Free Speech

Court Blocks Enforcement of Oyster Bay (N.Y.) Ban on "Insolent … Remarks" & "Unacceptable Behavior" in Town Council Hearings


The ordinance:

Speakers [during the public comment period] shall observe the commonly accepted rules of courtesy, decorum, dignity and good taste and shall not use foul language, display unacceptable behavior, or be disruptive of the proceedings….

Any person making offensive, insulting, threatening, insolent, slanderous or obscene remarks or gestures, or who become boisterous, or who makes threats against any person or against public order, and security while in the Board Room, either while speaking at the podium or as a member of the audience, shall be forthwith removed at the direction of the presiding office.

Any person removed from a public meeting at the direction of the presiding officer may be charged with disorderly conduct in accordance with New York State Penal Law Section 240.20.

Judge Gary R. Brown (E.D.N.Y.) has just concluded (McKenna v.
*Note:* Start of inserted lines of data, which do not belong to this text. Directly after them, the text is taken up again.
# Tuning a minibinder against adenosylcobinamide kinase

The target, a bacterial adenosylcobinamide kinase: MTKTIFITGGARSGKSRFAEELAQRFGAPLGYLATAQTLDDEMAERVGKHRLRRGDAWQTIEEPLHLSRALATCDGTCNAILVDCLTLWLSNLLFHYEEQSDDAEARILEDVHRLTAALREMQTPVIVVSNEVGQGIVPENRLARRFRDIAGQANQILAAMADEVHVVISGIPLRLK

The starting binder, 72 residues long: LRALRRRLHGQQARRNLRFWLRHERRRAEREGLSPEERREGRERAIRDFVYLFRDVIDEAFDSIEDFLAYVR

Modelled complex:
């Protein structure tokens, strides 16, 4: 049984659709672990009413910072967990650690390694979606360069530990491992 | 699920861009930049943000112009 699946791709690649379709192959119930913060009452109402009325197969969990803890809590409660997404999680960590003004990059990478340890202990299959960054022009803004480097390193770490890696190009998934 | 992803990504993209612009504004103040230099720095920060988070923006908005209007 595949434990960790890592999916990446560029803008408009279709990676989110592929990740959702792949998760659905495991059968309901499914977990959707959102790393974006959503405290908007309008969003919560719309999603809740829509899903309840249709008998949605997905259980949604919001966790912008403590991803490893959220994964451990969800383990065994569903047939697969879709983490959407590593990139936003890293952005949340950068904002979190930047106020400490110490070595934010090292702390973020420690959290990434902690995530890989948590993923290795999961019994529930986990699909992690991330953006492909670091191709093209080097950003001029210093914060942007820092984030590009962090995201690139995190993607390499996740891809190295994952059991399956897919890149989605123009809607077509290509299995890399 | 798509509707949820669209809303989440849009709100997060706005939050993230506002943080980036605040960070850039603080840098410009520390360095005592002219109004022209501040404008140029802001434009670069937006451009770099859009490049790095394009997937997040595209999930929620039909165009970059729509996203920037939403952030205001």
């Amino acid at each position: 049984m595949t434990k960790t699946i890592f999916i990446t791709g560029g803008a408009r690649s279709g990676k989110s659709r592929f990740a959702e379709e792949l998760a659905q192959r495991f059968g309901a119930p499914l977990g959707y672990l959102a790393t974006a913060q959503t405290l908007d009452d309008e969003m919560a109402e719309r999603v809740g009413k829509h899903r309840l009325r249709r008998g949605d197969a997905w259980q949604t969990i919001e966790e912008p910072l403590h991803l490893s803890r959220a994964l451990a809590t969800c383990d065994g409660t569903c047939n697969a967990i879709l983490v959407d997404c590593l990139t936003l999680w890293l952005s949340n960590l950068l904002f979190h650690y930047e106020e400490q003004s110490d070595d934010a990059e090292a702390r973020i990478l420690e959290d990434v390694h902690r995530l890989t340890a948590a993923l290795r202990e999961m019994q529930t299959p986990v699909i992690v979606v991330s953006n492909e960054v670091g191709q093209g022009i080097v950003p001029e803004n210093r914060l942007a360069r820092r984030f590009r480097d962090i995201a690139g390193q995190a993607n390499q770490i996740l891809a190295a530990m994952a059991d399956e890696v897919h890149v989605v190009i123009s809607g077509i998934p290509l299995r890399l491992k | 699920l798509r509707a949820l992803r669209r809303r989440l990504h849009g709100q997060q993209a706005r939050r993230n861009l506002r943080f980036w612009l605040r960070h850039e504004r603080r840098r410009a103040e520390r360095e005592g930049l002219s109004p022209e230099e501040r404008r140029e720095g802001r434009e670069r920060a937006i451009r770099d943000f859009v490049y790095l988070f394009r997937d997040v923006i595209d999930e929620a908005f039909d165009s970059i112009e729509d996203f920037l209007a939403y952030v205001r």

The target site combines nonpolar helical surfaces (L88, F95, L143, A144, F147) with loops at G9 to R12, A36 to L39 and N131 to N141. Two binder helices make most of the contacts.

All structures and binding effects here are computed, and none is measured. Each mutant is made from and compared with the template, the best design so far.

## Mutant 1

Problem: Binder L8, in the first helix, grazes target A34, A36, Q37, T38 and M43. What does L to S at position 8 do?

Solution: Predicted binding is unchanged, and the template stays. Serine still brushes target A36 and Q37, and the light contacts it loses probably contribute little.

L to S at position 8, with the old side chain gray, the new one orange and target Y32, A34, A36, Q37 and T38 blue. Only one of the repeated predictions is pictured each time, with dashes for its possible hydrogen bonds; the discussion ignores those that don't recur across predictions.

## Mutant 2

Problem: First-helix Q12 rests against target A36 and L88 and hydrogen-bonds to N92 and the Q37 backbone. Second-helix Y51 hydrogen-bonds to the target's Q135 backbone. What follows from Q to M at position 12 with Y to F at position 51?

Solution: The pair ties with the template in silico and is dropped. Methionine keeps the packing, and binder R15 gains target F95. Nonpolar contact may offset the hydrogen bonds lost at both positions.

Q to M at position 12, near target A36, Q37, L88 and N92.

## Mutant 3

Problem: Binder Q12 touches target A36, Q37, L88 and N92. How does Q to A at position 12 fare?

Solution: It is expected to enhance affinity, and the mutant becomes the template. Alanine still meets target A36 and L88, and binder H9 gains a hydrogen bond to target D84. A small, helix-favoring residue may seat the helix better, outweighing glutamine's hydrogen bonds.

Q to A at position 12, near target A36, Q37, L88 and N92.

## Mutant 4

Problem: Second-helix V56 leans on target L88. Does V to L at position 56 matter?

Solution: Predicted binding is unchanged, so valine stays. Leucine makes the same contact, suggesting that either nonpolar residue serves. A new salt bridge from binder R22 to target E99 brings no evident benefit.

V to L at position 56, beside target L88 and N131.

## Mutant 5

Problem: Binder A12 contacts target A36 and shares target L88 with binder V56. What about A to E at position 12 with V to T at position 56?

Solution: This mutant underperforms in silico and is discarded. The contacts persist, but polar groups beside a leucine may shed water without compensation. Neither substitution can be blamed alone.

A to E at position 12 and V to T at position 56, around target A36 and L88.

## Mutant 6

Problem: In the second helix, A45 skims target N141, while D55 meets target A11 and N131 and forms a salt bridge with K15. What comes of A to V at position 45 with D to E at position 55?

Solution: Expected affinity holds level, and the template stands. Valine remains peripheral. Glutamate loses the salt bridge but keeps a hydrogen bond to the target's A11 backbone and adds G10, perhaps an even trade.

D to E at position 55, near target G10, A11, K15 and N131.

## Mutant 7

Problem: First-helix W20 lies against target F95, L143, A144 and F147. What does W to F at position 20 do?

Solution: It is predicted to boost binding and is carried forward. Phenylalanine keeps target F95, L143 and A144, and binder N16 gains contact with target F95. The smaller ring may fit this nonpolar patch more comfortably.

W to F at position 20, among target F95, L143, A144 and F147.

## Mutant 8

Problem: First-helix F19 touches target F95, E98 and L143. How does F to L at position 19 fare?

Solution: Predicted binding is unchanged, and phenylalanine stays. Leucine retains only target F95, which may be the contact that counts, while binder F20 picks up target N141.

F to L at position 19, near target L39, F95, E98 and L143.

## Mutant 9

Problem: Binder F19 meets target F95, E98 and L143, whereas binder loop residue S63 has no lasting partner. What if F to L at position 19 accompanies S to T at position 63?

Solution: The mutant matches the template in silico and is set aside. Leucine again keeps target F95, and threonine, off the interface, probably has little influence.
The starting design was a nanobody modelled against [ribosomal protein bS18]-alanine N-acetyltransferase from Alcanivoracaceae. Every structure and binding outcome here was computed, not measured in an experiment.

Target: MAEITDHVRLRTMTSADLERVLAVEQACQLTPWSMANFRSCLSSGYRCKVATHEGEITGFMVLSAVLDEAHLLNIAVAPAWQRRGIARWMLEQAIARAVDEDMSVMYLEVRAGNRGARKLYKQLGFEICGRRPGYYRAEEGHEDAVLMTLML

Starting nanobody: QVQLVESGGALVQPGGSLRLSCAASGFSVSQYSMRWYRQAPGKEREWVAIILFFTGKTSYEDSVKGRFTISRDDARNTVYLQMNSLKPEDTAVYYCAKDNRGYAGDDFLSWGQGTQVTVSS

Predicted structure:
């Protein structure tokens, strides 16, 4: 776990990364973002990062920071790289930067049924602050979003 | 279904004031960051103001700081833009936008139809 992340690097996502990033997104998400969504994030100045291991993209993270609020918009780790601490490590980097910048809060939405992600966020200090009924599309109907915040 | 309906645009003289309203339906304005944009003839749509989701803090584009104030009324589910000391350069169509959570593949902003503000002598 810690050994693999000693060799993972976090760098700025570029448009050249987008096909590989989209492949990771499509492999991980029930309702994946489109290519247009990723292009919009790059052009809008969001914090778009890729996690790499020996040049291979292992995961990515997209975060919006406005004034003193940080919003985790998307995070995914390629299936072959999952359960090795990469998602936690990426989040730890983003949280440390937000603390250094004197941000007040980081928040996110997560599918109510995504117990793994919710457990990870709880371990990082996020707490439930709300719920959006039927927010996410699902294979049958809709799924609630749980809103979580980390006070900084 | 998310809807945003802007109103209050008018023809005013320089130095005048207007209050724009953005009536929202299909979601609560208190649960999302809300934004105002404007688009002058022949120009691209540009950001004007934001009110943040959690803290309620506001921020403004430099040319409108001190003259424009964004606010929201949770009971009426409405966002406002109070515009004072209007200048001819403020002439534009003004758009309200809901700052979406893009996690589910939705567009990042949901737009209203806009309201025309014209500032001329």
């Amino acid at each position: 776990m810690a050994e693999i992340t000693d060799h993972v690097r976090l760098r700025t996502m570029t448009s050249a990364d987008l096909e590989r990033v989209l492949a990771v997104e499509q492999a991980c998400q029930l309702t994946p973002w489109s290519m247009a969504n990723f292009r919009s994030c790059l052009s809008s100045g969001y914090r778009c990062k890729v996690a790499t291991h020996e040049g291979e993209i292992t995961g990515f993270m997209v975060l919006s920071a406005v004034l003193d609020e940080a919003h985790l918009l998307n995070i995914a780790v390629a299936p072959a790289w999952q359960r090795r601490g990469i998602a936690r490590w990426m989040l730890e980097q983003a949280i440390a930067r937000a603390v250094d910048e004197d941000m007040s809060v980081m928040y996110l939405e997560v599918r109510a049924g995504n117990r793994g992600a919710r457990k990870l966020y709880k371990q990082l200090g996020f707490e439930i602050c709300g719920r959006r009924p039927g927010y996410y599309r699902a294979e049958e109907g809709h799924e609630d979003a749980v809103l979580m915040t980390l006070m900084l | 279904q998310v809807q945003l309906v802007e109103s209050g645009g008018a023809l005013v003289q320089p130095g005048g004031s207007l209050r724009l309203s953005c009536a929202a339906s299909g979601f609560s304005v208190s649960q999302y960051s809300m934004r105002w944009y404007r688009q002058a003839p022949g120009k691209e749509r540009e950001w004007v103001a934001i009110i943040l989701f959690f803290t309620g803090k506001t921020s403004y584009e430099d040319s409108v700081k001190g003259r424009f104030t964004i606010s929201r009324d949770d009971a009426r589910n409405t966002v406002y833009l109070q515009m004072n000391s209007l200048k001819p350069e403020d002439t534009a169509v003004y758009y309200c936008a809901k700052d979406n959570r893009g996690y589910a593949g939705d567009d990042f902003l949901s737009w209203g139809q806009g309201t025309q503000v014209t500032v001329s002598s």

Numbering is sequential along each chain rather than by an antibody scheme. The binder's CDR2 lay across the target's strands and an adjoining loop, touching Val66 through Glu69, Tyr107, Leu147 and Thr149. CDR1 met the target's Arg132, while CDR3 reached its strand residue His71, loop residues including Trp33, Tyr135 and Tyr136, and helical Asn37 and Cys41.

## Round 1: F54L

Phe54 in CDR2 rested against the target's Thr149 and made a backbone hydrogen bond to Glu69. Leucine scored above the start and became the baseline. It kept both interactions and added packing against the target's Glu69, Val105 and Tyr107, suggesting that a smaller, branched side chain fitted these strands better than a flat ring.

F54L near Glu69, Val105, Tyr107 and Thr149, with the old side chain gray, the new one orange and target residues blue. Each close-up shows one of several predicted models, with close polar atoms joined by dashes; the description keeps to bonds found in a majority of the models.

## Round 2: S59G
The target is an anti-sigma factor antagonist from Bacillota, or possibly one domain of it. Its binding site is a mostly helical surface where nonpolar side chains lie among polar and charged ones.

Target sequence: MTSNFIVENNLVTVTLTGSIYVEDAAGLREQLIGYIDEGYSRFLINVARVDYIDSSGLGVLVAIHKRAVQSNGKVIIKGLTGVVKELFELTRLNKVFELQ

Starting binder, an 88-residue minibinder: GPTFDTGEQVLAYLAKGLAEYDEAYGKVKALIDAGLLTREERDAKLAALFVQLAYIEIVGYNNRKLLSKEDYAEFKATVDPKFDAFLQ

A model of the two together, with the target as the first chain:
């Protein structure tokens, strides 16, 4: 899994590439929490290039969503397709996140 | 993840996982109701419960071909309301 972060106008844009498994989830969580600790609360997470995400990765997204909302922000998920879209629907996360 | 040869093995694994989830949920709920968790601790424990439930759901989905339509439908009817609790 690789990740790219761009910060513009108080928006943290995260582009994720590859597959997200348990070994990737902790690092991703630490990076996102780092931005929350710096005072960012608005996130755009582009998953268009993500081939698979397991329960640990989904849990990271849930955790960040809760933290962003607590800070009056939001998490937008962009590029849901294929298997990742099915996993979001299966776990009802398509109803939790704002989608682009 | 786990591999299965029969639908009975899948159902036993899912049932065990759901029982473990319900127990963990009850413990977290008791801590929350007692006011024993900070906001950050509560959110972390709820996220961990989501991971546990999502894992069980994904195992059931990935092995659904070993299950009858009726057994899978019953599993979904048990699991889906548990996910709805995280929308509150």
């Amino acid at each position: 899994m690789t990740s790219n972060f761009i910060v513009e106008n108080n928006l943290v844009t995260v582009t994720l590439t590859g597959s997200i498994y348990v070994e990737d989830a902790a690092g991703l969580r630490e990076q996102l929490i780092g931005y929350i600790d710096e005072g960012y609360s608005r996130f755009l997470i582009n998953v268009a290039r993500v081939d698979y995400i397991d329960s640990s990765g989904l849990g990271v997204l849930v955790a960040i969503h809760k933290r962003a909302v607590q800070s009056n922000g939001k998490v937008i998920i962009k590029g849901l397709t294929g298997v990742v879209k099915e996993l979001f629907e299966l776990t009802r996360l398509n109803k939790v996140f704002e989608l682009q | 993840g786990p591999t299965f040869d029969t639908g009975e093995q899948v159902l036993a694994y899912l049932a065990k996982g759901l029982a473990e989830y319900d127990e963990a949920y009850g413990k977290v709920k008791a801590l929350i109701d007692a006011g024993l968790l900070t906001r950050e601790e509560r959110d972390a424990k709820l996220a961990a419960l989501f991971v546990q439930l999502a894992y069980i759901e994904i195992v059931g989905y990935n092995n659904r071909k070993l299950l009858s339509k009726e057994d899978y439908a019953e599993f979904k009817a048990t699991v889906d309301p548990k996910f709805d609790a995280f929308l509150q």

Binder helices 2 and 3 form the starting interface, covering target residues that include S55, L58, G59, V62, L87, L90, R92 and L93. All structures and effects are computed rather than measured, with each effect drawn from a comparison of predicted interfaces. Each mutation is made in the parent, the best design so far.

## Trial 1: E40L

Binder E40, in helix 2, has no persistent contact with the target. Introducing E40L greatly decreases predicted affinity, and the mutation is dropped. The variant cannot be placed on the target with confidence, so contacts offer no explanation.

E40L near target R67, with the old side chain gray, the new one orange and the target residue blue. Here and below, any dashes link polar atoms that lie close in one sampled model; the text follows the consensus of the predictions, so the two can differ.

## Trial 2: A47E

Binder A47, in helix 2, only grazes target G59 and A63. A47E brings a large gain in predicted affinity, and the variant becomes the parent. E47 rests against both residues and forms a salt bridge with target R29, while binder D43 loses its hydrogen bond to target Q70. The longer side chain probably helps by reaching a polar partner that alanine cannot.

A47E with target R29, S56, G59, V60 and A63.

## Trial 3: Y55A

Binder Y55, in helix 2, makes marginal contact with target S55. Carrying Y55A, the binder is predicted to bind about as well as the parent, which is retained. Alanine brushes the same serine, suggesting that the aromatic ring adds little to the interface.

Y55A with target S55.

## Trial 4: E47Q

Town of Oyster Bay) that this violated speakers' rights, largely because many of the terms were unconstitutionally vague. If this were a moot court problem, the judge mentioned, it would be condemned as too easy. (I'm paraphrasing here, based on what I heard at the oral argument just now.)

I think a clearer rule might well be constitutional; a public comment period at a meeting is generally viewed as a "limited public forum," where reasonable, viewpoint-neutral restrictions are permissible. It's possible that a flat ban on the use of vulgarities, for instance, might be constitutional. (Truly threatening remarks, of course, can also be banned, and can indeed be criminalized in general, not just in a limited public forum.)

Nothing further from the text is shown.